Reporting the event shows the doctor that the company is serious about its commitment to doctors and patients. The PV professional and medical affairs colleagues, based in head office and in the field, get in touch with the doctor, provide him with information on similar adverse events, and with this wealth of safety data, from both RCTs and in the real world, the doctor is reassured about the safety profile, and continues prescribing the product .

The pharmaceutical company can come out with patient profiles where the drug should not be used. Or an eligibility score which can then be validated in the real world. Even within a drug's label, there could be patients who respond to a drug optimally, in terms of safety, efficacy or both. And there could be some patients within the label who do not respond optimally. The pharmaceutical company can delve into its clinical trials database and try and correlate response of patients to clinical characteristics. Ideally the company should communicate this information to doctors so that they in turn can use this information to ensure the best patient is selected who can get optimal benefit from the drug. This enhances credibility.

The PV team can use this market intelligence to feedback to the brand teams at regular core committee on safety monitoring meetings, where risk management is also discussed. The PV team can facilitate drug utilization evaluation studies in the real world. Sometimes a risk management plan may need to be in place as demanded by the regulator. At times the regulator may ask for a risk minimization action plan (MAP), for products that are extremely critical but have serious adverse events associated with their use . Basically, a risk MAP ensures that the benefit to risk ratio is always positive.

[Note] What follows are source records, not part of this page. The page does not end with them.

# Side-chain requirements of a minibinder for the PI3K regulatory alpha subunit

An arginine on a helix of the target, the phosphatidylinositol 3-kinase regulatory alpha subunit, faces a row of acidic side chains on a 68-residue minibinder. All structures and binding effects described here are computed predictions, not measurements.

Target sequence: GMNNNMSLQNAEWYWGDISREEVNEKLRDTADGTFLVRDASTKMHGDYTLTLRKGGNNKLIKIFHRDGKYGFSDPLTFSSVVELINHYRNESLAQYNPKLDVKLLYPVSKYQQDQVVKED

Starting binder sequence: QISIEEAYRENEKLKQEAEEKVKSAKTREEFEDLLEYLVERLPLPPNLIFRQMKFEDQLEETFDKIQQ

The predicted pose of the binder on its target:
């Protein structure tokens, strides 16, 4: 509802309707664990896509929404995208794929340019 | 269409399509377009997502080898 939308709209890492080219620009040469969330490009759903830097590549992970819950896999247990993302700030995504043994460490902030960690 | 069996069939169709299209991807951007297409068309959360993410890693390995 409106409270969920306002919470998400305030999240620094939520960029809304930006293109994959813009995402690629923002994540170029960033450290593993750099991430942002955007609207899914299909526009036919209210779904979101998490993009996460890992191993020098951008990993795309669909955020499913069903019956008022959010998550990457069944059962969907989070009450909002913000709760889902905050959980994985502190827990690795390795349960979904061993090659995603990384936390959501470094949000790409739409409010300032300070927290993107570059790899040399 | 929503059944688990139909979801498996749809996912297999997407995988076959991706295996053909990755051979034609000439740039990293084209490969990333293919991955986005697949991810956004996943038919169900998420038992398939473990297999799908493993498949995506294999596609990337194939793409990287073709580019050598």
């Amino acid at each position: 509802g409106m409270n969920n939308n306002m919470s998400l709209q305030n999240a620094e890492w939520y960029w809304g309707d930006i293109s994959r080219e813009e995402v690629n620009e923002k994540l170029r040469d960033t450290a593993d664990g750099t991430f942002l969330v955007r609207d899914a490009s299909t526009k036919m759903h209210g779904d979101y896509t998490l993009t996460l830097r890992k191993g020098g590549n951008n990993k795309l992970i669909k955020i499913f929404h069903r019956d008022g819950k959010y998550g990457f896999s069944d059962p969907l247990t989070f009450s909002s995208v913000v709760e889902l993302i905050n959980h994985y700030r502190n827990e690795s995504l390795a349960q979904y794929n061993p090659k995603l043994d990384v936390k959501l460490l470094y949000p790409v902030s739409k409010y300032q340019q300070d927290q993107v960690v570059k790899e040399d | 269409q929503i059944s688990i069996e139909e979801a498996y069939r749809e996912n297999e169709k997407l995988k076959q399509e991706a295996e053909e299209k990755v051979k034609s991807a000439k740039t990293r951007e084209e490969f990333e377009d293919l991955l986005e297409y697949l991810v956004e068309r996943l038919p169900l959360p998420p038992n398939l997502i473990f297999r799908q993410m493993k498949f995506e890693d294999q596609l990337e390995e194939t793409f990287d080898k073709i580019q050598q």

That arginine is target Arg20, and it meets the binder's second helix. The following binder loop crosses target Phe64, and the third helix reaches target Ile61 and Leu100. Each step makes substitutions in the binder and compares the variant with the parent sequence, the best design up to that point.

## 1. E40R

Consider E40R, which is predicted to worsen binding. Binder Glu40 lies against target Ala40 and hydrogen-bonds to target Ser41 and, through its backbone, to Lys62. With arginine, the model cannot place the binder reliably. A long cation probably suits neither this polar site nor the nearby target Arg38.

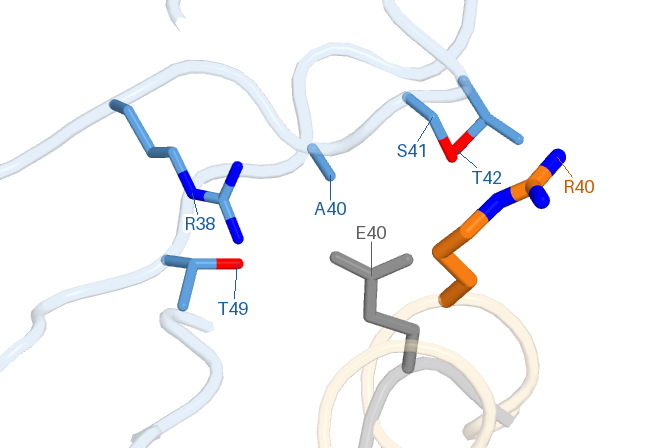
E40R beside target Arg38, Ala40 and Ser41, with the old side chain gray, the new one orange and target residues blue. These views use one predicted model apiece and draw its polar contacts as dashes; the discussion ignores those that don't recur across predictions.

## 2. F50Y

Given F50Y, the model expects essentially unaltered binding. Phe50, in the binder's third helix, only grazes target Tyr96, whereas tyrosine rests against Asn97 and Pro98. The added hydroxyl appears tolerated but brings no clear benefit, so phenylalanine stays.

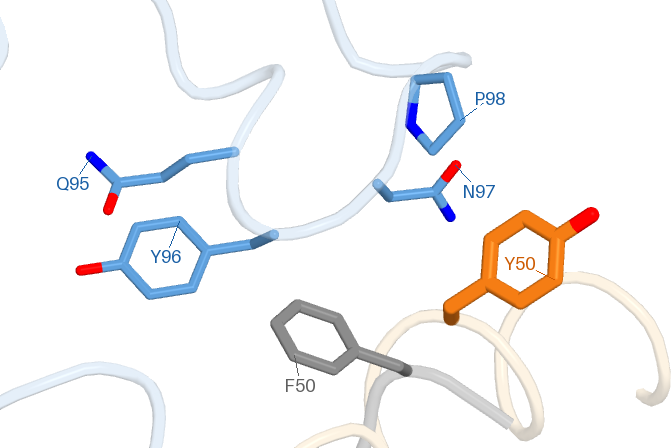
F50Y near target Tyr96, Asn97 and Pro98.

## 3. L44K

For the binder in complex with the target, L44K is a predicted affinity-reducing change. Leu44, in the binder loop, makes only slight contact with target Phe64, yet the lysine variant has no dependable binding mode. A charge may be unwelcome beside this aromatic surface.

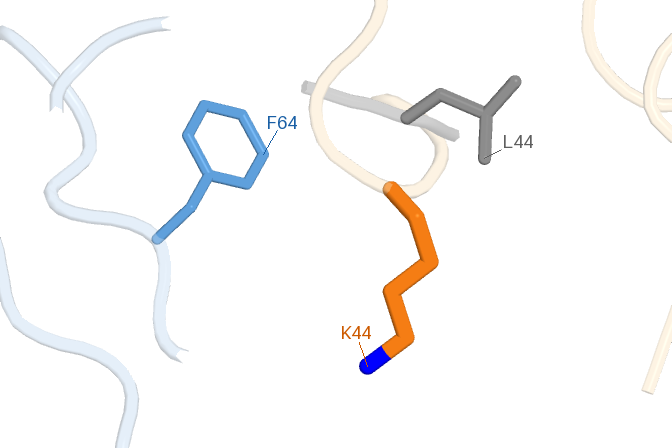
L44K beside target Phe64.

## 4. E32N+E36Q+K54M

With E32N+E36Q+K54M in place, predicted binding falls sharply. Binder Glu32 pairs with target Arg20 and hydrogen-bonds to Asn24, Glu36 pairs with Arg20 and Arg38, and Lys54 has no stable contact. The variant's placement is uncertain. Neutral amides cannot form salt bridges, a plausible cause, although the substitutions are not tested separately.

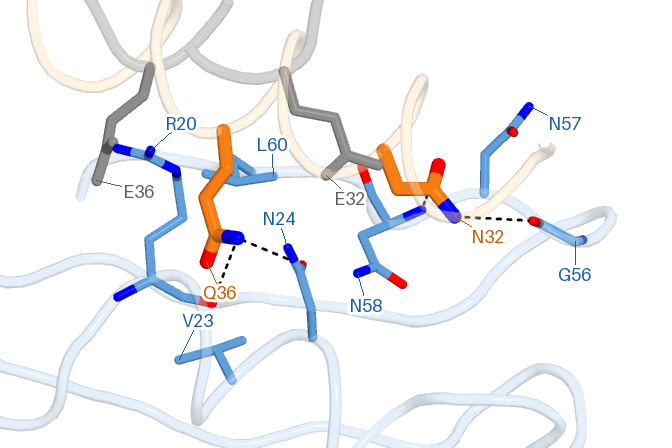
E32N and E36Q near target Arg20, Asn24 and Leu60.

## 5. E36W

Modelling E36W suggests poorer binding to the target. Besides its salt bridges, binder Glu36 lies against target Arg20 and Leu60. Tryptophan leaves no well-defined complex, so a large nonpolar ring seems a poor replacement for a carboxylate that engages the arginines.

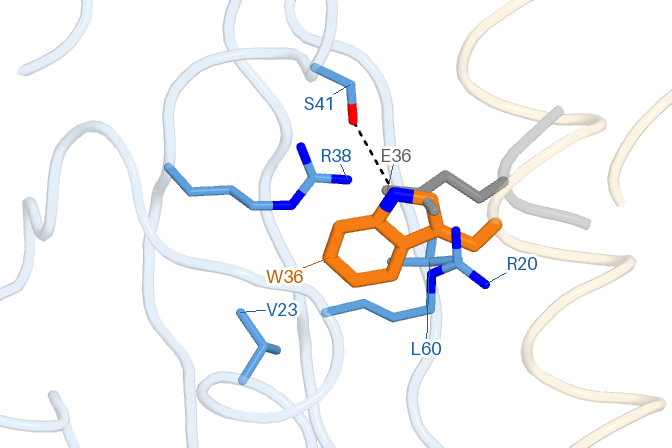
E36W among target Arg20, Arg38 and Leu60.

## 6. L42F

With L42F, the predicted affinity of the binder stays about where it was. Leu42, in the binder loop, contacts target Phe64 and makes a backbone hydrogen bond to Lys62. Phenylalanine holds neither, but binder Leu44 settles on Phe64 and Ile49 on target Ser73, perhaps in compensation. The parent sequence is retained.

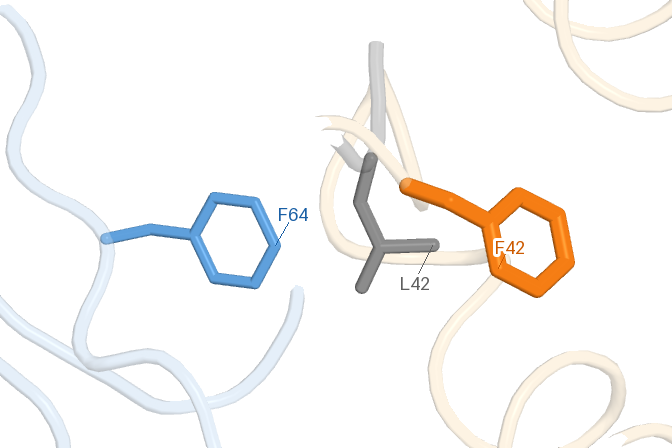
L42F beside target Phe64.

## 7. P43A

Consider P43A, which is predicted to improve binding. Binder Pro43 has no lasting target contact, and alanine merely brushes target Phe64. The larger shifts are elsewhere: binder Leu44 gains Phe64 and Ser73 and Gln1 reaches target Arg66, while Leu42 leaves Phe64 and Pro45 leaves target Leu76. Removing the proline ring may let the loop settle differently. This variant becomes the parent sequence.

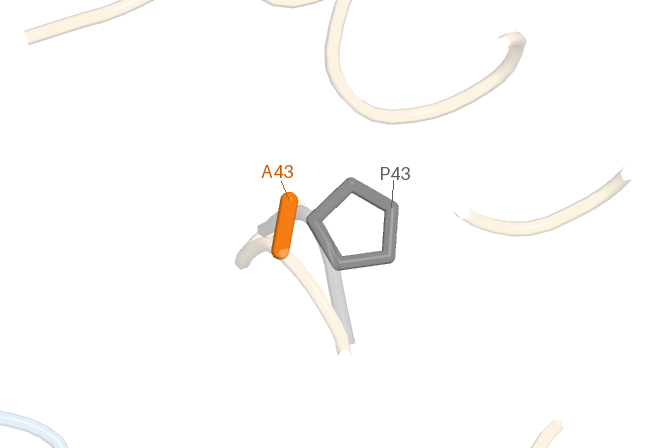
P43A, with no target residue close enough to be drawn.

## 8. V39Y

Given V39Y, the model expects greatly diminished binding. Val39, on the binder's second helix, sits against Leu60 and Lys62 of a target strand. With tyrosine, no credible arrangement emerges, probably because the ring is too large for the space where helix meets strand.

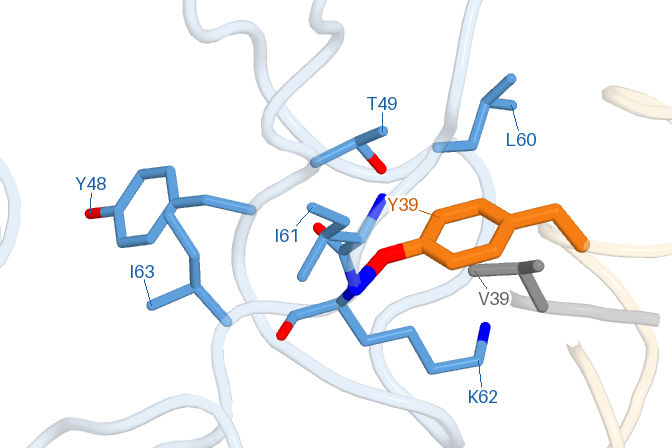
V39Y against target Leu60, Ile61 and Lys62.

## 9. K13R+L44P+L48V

The PV team must do field work which will help gain customer insight (eg, a drug safety poster can be a useful item to grace the wall of a doctor's clinic) and bring the doctor closer to the company as PV is also a core competence. It is in effect the seat belt of a company, not coming in the way of fast paced growth, but protecting the company from accidents.

PV is not just about reporting an adverse event on time and with due quality and completeness (initial and follow up). It is more than this. The PV professional must interact with her/his medical affairs and medical information colleagues and provide the reporting doctor with the requisite information that helps the doctor choose the right patient for the right drug.